-- Supplied material follows --
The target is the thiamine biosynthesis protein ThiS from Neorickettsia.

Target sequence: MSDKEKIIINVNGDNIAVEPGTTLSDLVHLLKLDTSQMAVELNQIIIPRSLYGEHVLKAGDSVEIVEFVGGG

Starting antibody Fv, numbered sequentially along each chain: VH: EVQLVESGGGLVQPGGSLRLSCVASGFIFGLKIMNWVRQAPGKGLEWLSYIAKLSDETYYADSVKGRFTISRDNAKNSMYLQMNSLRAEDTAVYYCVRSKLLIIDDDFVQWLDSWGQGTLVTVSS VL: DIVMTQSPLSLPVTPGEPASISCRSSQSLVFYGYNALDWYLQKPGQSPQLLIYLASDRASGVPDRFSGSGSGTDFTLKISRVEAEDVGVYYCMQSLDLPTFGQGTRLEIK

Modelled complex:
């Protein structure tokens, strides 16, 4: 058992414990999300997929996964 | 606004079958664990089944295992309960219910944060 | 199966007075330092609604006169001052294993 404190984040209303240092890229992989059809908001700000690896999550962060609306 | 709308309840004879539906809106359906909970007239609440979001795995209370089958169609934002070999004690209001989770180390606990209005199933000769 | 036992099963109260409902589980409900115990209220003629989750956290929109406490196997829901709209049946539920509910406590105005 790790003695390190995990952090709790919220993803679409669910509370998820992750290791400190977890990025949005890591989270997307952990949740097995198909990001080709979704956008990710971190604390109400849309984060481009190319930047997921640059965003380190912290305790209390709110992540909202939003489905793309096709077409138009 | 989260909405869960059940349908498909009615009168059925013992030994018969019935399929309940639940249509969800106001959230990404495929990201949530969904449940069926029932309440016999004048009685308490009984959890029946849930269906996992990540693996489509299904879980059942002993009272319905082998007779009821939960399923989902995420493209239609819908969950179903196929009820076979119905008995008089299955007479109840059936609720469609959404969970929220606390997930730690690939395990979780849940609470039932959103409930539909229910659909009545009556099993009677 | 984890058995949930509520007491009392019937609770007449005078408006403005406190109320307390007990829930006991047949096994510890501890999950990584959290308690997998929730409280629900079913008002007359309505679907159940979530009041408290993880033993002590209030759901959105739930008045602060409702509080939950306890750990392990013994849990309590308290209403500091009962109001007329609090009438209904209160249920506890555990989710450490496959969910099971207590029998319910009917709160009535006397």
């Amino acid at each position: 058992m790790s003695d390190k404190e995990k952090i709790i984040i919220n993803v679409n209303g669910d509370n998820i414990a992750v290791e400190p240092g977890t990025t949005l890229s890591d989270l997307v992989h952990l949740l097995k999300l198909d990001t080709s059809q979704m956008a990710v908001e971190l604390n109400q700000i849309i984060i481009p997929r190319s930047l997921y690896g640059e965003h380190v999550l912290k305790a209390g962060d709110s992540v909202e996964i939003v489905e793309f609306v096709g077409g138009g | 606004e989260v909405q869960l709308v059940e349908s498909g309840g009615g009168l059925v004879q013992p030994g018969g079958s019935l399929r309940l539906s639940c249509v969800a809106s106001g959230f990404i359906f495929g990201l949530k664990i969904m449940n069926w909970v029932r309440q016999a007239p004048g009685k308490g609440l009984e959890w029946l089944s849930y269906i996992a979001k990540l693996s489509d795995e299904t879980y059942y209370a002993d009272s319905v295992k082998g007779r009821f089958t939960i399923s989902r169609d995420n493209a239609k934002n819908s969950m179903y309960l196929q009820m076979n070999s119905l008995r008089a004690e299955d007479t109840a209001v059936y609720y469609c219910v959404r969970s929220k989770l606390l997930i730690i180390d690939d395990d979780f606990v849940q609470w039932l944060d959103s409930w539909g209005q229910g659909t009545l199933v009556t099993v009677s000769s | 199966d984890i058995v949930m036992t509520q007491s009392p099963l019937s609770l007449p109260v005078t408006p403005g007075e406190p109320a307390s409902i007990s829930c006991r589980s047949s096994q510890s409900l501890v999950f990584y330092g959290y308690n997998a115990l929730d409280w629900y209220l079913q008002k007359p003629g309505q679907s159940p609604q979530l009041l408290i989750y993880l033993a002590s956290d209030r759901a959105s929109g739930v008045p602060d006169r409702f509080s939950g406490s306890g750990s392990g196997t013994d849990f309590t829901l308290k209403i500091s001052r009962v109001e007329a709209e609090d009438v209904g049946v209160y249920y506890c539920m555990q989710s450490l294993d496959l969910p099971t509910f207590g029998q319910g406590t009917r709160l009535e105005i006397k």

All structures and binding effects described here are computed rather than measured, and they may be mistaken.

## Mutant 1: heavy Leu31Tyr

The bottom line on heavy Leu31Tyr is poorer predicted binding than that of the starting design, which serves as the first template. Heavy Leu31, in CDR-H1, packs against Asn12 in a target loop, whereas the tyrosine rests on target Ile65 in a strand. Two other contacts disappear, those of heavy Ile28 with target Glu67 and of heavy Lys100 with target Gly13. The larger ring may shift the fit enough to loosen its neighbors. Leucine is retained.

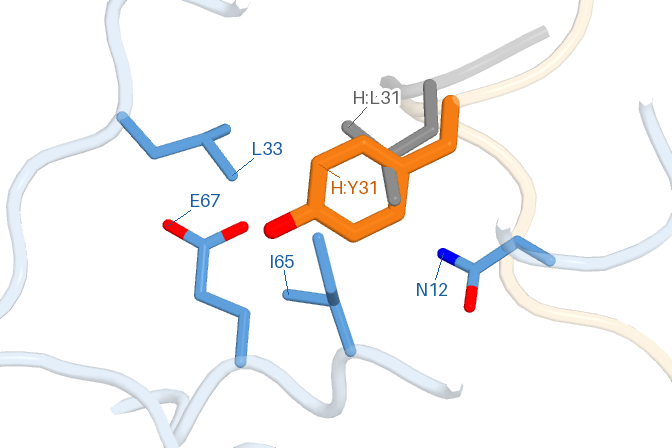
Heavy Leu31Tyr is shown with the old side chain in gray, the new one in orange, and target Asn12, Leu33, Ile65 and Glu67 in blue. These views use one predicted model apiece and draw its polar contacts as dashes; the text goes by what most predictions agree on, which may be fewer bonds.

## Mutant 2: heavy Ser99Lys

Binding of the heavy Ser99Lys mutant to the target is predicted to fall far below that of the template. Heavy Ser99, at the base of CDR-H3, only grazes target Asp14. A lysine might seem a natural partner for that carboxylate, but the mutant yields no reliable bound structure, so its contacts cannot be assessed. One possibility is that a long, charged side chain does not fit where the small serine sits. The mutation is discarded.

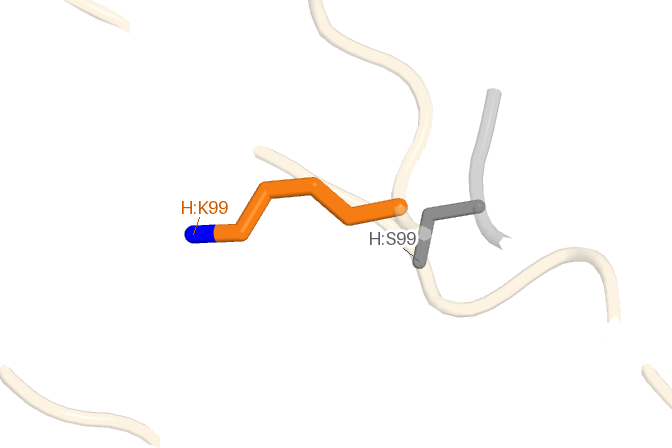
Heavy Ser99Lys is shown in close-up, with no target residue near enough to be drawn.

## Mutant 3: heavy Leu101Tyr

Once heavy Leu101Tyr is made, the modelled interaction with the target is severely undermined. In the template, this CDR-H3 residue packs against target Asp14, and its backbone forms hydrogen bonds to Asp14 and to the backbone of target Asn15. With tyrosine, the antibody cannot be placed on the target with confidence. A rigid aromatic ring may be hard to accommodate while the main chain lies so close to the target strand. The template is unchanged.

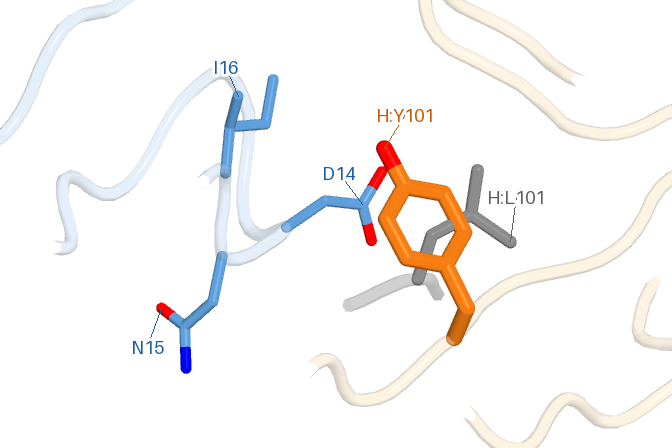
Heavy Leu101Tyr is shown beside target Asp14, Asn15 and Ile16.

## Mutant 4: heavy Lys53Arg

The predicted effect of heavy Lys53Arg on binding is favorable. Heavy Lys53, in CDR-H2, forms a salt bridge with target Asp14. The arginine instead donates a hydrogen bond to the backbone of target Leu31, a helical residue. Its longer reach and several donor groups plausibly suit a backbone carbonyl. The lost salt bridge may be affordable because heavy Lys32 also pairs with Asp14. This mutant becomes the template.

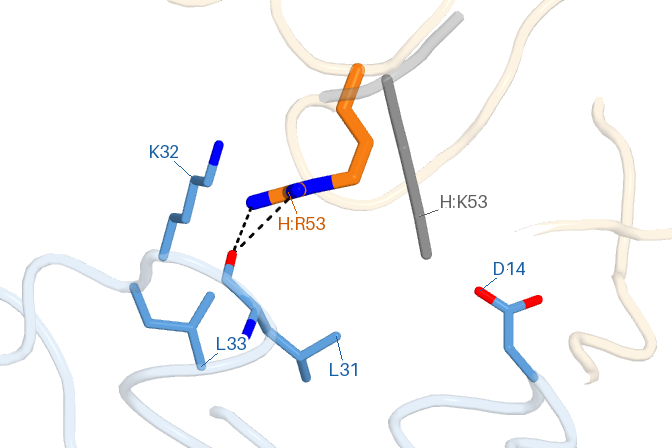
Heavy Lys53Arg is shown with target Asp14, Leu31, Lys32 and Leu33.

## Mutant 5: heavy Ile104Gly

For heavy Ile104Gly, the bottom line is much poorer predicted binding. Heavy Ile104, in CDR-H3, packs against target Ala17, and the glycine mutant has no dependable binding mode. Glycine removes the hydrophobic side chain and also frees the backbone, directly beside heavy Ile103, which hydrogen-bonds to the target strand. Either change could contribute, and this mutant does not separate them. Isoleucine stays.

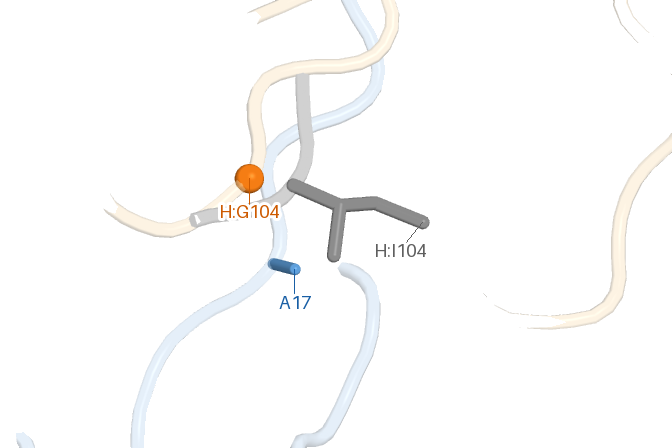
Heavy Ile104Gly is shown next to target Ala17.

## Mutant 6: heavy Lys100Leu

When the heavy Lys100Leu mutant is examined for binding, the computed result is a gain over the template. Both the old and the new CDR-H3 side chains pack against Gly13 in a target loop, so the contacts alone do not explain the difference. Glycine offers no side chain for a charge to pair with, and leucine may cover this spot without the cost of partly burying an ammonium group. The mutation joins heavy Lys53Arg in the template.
-- Supplied material concluded --
-- Supplied material follows --
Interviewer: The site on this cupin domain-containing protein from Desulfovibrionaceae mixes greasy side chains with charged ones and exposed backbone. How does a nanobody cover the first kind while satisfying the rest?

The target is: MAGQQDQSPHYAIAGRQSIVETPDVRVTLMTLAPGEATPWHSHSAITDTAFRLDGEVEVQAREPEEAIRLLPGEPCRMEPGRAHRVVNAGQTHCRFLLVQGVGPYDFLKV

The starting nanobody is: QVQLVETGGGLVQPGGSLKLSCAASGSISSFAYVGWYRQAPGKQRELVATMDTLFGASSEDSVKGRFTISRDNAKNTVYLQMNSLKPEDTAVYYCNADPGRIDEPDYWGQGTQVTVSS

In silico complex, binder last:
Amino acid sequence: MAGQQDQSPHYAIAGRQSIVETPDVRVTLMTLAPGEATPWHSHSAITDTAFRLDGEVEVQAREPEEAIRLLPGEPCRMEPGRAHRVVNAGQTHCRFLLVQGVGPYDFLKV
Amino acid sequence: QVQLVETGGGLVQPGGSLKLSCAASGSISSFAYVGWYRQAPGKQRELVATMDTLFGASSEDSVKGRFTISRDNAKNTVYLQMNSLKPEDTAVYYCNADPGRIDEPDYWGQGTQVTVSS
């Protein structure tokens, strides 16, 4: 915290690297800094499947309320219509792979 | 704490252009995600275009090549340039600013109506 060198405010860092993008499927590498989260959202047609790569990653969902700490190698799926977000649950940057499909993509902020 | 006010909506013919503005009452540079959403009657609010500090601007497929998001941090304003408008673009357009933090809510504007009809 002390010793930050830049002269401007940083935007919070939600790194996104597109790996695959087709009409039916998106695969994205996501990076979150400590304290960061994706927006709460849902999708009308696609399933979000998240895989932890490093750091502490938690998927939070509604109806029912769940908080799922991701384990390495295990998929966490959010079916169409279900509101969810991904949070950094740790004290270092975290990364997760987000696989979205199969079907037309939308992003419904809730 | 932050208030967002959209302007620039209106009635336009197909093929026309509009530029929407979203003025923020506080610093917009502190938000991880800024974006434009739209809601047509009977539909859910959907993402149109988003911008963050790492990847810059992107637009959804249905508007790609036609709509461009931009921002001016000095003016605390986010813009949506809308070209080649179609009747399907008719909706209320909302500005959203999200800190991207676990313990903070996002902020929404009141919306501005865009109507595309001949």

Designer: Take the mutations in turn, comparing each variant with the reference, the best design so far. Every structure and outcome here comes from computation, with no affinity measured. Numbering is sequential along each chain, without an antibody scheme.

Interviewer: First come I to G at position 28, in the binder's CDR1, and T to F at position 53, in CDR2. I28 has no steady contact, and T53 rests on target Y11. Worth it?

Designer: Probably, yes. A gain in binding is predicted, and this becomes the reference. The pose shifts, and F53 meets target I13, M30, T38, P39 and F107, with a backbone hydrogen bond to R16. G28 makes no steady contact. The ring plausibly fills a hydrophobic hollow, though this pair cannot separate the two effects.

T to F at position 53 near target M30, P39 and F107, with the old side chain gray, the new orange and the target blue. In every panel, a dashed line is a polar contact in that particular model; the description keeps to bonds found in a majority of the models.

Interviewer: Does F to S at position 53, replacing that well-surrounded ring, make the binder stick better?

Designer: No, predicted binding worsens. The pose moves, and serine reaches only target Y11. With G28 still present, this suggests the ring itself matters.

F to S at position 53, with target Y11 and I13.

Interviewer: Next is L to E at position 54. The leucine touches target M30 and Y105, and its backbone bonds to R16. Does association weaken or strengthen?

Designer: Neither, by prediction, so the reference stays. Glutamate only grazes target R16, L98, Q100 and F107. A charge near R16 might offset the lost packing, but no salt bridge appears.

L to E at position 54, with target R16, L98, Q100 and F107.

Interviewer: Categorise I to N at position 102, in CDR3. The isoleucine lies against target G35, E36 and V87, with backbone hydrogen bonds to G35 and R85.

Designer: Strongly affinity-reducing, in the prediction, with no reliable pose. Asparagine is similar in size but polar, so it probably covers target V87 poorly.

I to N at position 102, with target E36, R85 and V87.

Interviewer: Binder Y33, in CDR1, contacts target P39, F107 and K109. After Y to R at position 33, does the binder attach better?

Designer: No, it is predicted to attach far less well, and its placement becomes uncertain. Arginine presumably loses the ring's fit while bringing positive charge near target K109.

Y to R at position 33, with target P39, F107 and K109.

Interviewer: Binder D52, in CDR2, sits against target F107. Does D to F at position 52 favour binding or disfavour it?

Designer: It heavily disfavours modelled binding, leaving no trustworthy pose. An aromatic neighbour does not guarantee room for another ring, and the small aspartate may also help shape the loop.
-- Supplied material concluded --
▶ [Task requirements]: Whenever the word "QVQLVETGGGLVQPGGSLKLSCAASGSISSFAYVGWYRQAPGKQRELVATMDTLFGASSEDSVKGRFTISRDNAKNTVYLQMNSLKPEDTAVYYCNADPGRIDEPDYWGQGTQVTVSS" occurs in a line above, copy that line.

▶ [Written response]:
The starting nanobody is: QVQLVETGGGLVQPGGSLKLSCAASGSISSFAYVGWYRQAPGKQRELVATMDTLFGASSEDSVKGRFTISRDNAKNTVYLQMNSLKPEDTAVYYCNADPGRIDEPDYWGQGTQVTVSS
Amino acid sequence: QVQLVETGGGLVQPGGSLKLSCAASGSISSFAYVGWYRQAPGKQRELVATMDTLFGASSEDSVKGRFTISRDNAKNTVYLQMNSLKPEDTAVYYCNADPGRIDEPDYWGQGTQVTVSS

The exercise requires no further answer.